[Start of section]
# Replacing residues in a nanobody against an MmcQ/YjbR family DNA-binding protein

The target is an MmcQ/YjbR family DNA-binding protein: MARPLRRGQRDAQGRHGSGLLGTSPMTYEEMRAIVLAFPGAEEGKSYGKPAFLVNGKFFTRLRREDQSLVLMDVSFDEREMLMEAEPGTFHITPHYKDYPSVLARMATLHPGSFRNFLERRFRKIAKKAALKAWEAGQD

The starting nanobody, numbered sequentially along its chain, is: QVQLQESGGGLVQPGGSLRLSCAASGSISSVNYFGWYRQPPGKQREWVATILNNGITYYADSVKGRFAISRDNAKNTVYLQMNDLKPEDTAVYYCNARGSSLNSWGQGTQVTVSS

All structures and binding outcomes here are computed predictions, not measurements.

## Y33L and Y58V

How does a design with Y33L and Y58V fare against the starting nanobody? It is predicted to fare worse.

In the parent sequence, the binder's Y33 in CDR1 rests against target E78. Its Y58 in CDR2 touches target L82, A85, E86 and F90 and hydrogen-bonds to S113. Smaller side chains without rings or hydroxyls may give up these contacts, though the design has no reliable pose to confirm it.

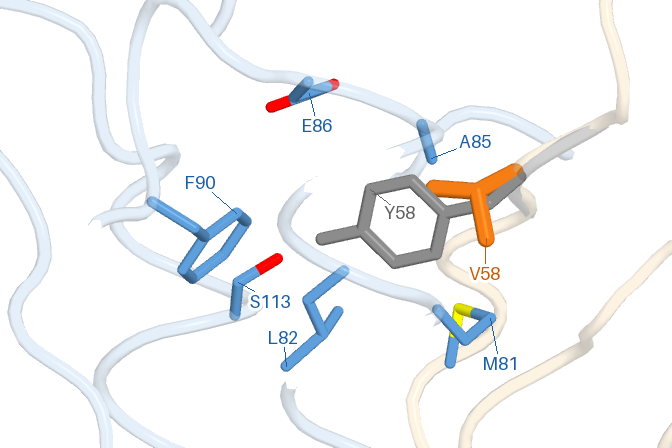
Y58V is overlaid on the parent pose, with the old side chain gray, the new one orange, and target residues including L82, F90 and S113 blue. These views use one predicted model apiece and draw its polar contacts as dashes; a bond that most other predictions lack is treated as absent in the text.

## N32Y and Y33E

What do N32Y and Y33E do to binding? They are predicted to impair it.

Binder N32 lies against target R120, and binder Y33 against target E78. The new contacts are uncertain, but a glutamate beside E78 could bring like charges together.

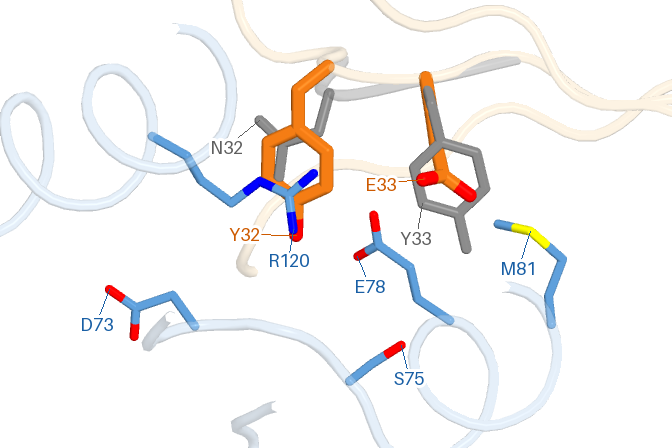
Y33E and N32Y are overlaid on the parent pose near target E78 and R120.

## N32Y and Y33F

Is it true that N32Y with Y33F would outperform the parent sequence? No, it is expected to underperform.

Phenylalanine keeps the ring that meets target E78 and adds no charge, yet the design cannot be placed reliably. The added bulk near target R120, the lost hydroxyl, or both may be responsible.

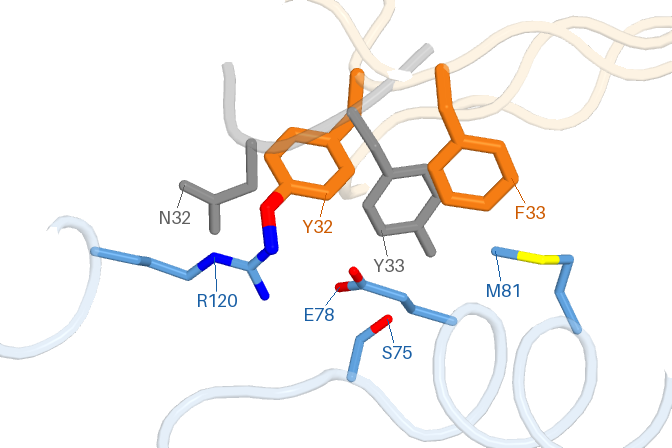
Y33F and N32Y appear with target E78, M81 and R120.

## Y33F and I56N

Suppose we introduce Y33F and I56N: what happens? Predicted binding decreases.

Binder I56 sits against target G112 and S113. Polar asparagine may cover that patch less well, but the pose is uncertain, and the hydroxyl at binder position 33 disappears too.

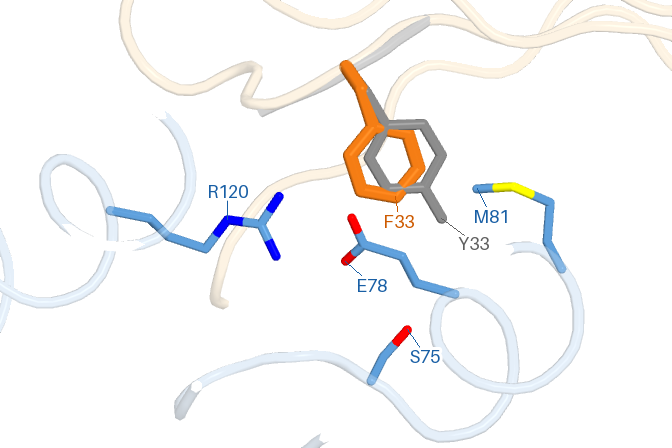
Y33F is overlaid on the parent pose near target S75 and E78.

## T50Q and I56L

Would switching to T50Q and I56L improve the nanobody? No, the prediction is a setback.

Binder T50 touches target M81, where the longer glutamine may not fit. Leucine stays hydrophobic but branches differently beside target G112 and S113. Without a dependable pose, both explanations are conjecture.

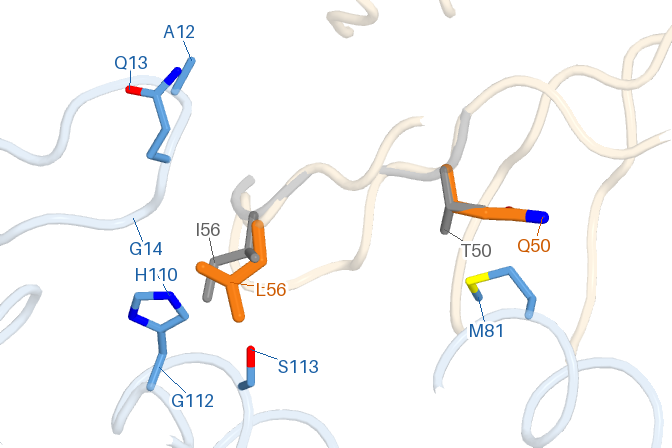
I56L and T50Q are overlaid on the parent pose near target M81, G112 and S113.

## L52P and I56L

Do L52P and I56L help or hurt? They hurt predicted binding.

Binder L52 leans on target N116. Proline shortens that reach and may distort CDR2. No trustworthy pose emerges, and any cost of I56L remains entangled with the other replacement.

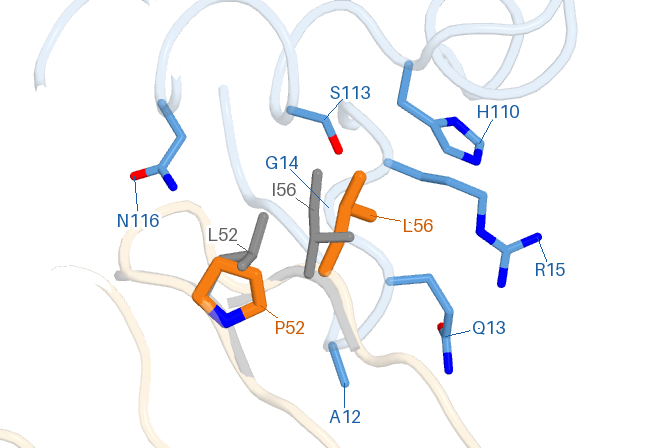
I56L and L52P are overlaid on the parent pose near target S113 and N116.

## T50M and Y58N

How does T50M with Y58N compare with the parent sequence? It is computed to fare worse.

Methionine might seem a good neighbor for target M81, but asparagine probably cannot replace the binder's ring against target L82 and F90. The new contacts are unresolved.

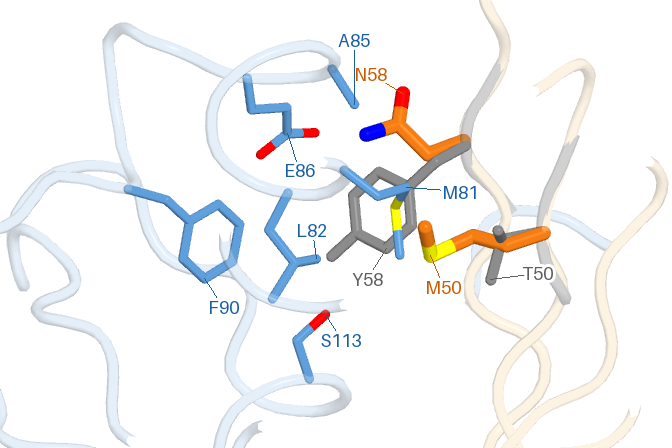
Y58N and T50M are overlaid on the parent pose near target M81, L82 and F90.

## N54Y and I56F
[End of section]
[Start of section]
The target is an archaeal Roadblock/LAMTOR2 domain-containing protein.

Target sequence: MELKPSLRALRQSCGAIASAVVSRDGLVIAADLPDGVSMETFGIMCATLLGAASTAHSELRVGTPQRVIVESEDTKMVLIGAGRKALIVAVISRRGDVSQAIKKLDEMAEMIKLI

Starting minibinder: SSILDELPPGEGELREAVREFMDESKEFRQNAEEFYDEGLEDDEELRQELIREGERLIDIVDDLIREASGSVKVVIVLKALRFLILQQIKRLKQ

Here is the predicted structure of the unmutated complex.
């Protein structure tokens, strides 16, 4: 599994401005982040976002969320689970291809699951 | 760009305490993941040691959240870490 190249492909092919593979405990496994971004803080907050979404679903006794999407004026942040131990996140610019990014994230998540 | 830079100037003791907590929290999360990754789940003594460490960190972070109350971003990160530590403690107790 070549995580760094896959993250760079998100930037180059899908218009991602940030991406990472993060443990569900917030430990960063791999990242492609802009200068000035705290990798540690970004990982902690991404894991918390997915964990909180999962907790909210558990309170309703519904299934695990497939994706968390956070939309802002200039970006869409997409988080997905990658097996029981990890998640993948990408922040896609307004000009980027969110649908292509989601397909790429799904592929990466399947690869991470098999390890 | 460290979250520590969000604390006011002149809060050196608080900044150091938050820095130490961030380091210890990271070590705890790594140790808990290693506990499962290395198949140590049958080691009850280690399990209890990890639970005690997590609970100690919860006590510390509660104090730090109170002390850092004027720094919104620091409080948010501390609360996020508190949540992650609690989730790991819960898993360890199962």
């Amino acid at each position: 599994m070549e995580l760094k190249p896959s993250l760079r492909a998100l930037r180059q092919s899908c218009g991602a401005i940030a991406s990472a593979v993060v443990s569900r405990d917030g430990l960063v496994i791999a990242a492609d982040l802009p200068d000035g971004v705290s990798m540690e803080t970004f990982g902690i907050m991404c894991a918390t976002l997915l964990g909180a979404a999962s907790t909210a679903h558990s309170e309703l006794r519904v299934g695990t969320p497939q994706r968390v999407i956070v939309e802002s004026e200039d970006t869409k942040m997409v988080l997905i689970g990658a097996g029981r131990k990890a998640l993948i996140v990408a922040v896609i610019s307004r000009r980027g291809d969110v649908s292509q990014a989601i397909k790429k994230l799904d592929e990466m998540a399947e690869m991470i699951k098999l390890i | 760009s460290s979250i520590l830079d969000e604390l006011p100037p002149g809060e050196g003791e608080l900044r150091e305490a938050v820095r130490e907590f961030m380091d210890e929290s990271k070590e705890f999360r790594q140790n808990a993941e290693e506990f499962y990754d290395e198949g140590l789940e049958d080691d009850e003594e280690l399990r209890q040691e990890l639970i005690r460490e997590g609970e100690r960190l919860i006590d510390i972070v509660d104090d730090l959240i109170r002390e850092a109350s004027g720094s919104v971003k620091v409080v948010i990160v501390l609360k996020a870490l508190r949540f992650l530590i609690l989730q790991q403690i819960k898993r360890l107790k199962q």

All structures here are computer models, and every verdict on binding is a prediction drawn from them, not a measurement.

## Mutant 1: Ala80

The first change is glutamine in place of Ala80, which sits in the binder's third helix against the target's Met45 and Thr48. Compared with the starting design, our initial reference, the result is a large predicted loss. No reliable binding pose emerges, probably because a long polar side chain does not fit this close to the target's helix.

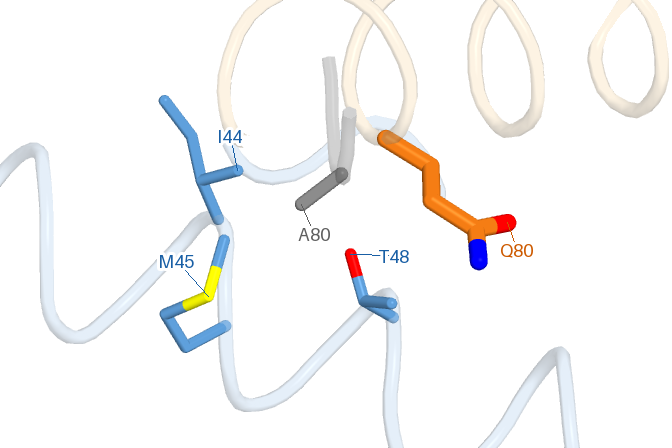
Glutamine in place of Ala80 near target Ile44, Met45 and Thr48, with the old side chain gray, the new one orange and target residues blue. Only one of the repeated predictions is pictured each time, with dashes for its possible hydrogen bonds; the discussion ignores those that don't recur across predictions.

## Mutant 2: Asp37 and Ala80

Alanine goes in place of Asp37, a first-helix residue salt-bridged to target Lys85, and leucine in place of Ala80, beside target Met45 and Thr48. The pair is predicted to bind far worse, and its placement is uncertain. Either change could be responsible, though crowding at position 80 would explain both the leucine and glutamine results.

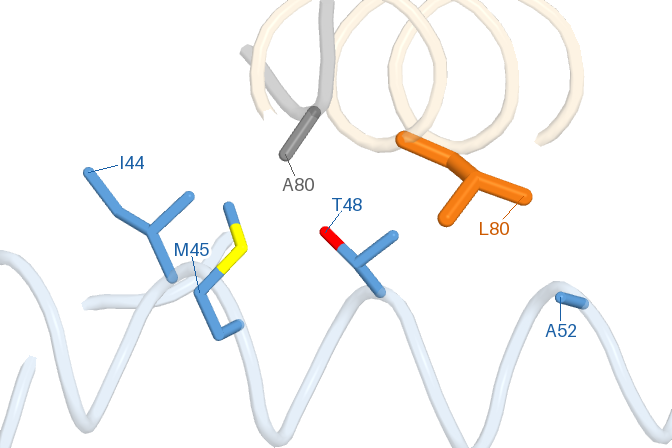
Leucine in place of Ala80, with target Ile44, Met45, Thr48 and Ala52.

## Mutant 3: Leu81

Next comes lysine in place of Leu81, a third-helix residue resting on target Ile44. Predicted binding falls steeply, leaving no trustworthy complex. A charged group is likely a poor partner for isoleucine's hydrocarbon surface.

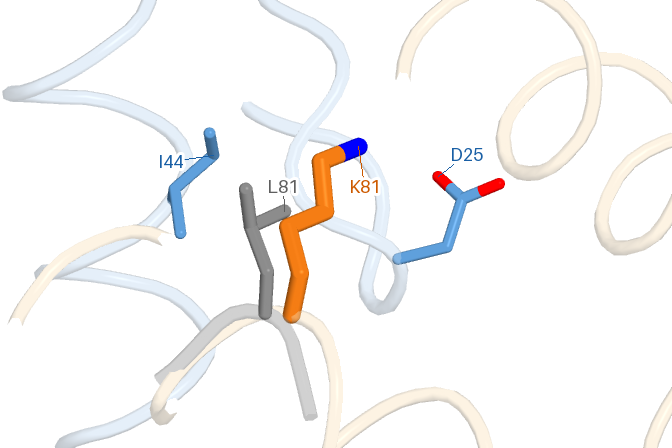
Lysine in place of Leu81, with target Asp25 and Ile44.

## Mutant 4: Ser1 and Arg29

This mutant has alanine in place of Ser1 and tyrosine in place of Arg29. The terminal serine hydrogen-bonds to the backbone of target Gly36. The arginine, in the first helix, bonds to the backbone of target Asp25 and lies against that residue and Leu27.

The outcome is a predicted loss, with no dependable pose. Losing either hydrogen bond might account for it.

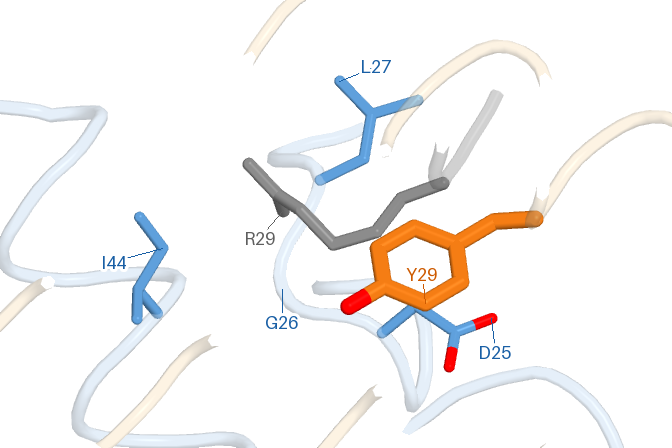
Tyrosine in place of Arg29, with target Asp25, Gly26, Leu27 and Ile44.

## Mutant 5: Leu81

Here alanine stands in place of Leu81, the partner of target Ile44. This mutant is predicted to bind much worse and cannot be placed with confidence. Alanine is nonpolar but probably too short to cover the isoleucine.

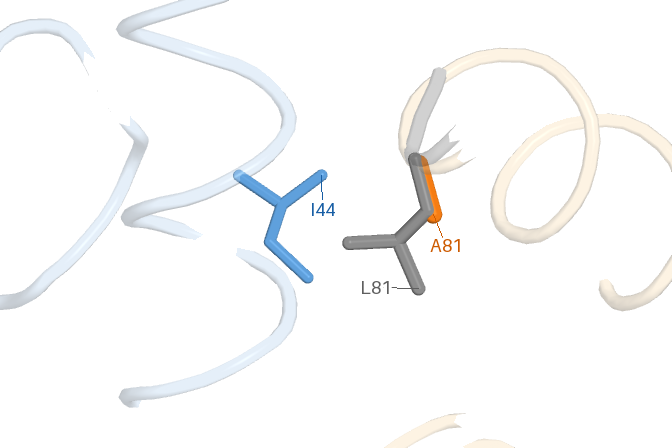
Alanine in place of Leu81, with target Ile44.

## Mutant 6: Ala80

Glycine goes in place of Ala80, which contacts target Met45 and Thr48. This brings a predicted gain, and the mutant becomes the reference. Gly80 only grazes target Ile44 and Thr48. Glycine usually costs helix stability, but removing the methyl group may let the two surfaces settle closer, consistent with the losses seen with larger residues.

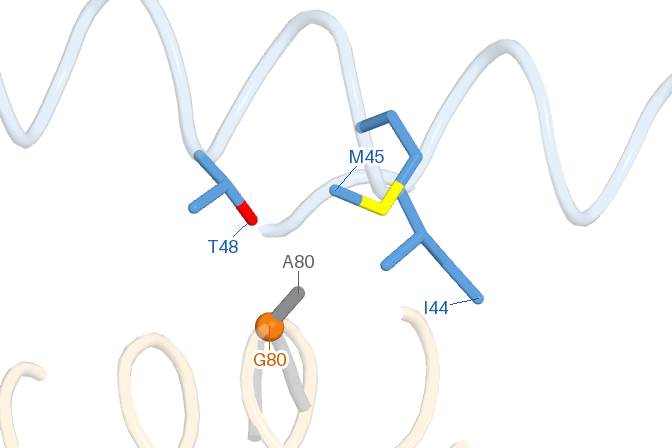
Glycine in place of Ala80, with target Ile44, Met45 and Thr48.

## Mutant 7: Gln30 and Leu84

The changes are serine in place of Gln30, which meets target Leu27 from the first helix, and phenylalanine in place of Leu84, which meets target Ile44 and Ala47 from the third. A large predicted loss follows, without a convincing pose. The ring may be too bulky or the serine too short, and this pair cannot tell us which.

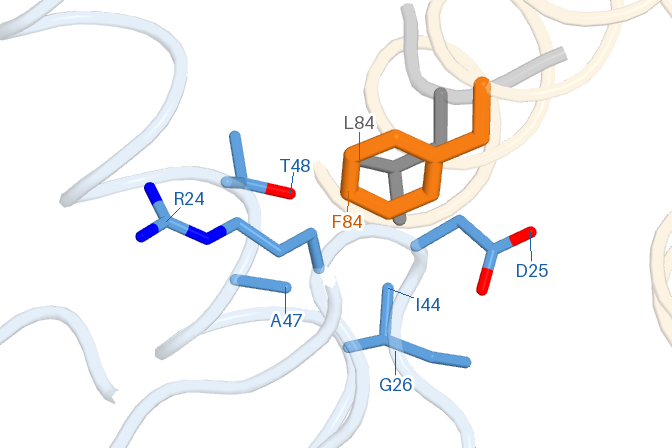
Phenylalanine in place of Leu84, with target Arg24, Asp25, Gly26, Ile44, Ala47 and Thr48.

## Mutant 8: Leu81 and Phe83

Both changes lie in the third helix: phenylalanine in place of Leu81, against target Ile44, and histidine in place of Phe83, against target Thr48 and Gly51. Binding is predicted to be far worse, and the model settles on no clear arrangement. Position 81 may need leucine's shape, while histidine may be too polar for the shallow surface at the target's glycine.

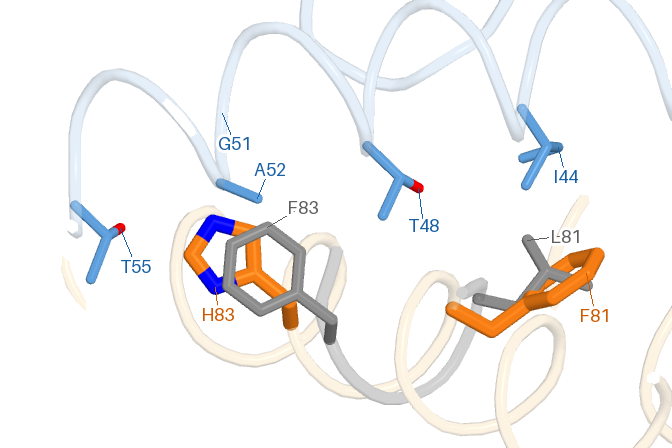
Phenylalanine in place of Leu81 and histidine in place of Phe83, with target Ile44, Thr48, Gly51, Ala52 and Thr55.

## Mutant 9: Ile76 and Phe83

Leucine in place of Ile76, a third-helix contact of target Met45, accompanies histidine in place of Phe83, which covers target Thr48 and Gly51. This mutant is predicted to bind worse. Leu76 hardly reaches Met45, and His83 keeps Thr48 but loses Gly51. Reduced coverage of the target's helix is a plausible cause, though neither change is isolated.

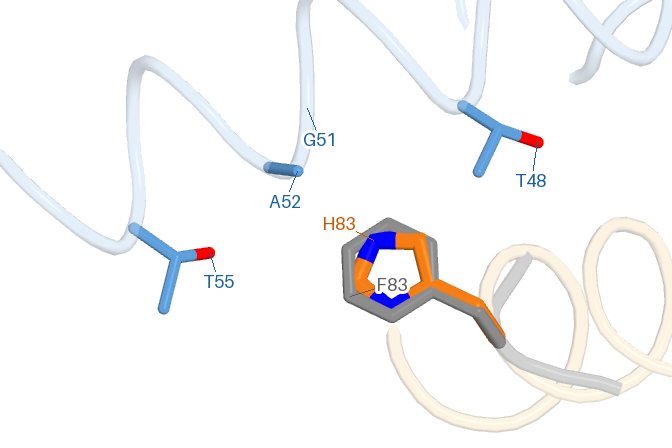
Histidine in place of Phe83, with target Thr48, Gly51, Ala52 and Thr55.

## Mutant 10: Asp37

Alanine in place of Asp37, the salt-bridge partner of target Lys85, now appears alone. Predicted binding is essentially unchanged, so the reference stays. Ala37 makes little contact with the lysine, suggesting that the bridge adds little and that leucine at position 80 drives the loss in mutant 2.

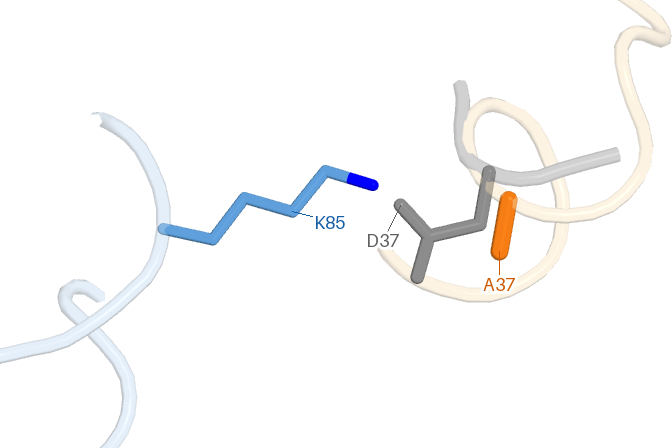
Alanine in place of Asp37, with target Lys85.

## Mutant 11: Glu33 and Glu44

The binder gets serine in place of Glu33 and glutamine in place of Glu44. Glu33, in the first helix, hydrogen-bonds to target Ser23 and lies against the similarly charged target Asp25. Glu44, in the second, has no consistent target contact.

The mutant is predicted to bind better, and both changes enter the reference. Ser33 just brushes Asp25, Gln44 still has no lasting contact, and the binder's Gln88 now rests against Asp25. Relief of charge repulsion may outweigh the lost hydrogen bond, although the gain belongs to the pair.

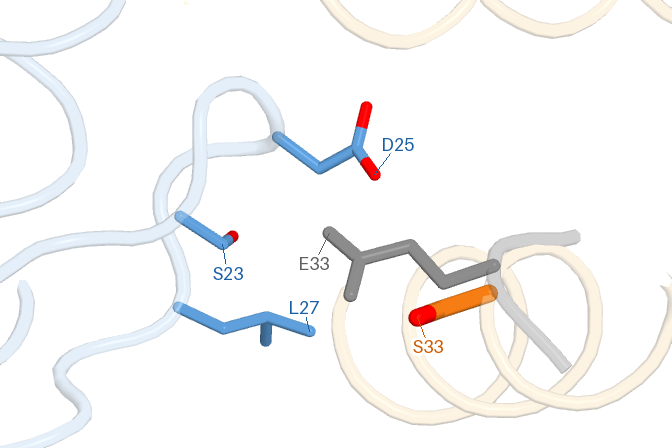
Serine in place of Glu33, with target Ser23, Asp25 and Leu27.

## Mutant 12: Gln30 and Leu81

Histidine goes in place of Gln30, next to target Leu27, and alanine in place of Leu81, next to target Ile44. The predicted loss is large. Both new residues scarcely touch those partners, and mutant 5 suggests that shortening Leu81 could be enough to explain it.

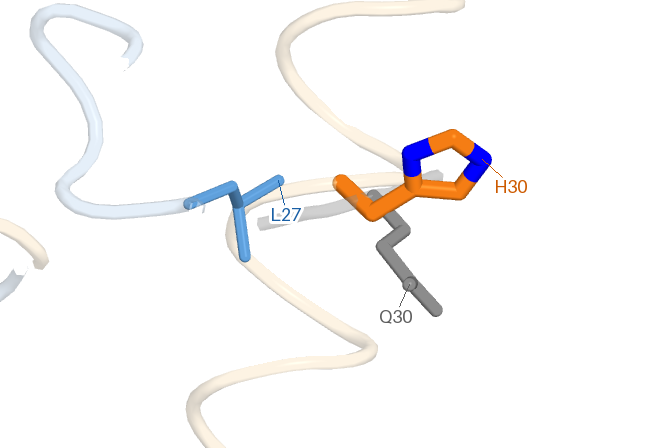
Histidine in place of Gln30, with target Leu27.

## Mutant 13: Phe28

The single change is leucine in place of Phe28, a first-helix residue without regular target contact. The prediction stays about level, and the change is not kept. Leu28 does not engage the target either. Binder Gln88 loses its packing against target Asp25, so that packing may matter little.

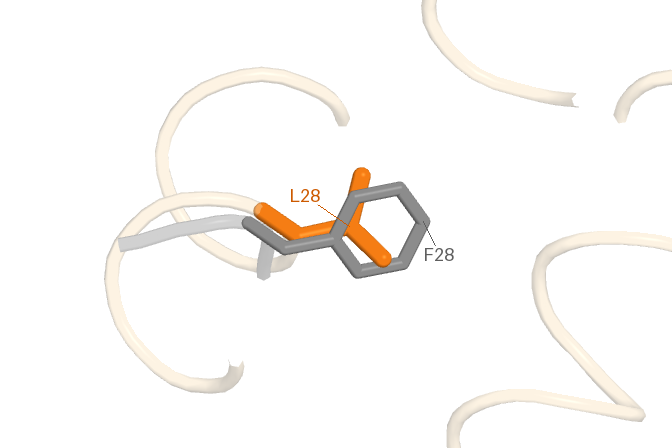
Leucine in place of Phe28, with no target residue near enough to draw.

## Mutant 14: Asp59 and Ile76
[End of section]
Reproduce the lines above starting at the one with "## Mutant 13: Phe28" and ending at the one with "## Mutant 14: Asp59 and Ile76", both included, exactly and with no pictures.

=== Solution ===
## Mutant 13: Phe28

The single change is leucine in place of Phe28, a first-helix residue without regular target contact. The prediction stays about level, and the change is not kept. Leu28 does not engage the target either. Binder Gln88 loses its packing against target Asp25, so that packing may matter little.

Leucine in place of Phe28, with no target residue near enough to draw.

## Mutant 14: Asp59 and Ile76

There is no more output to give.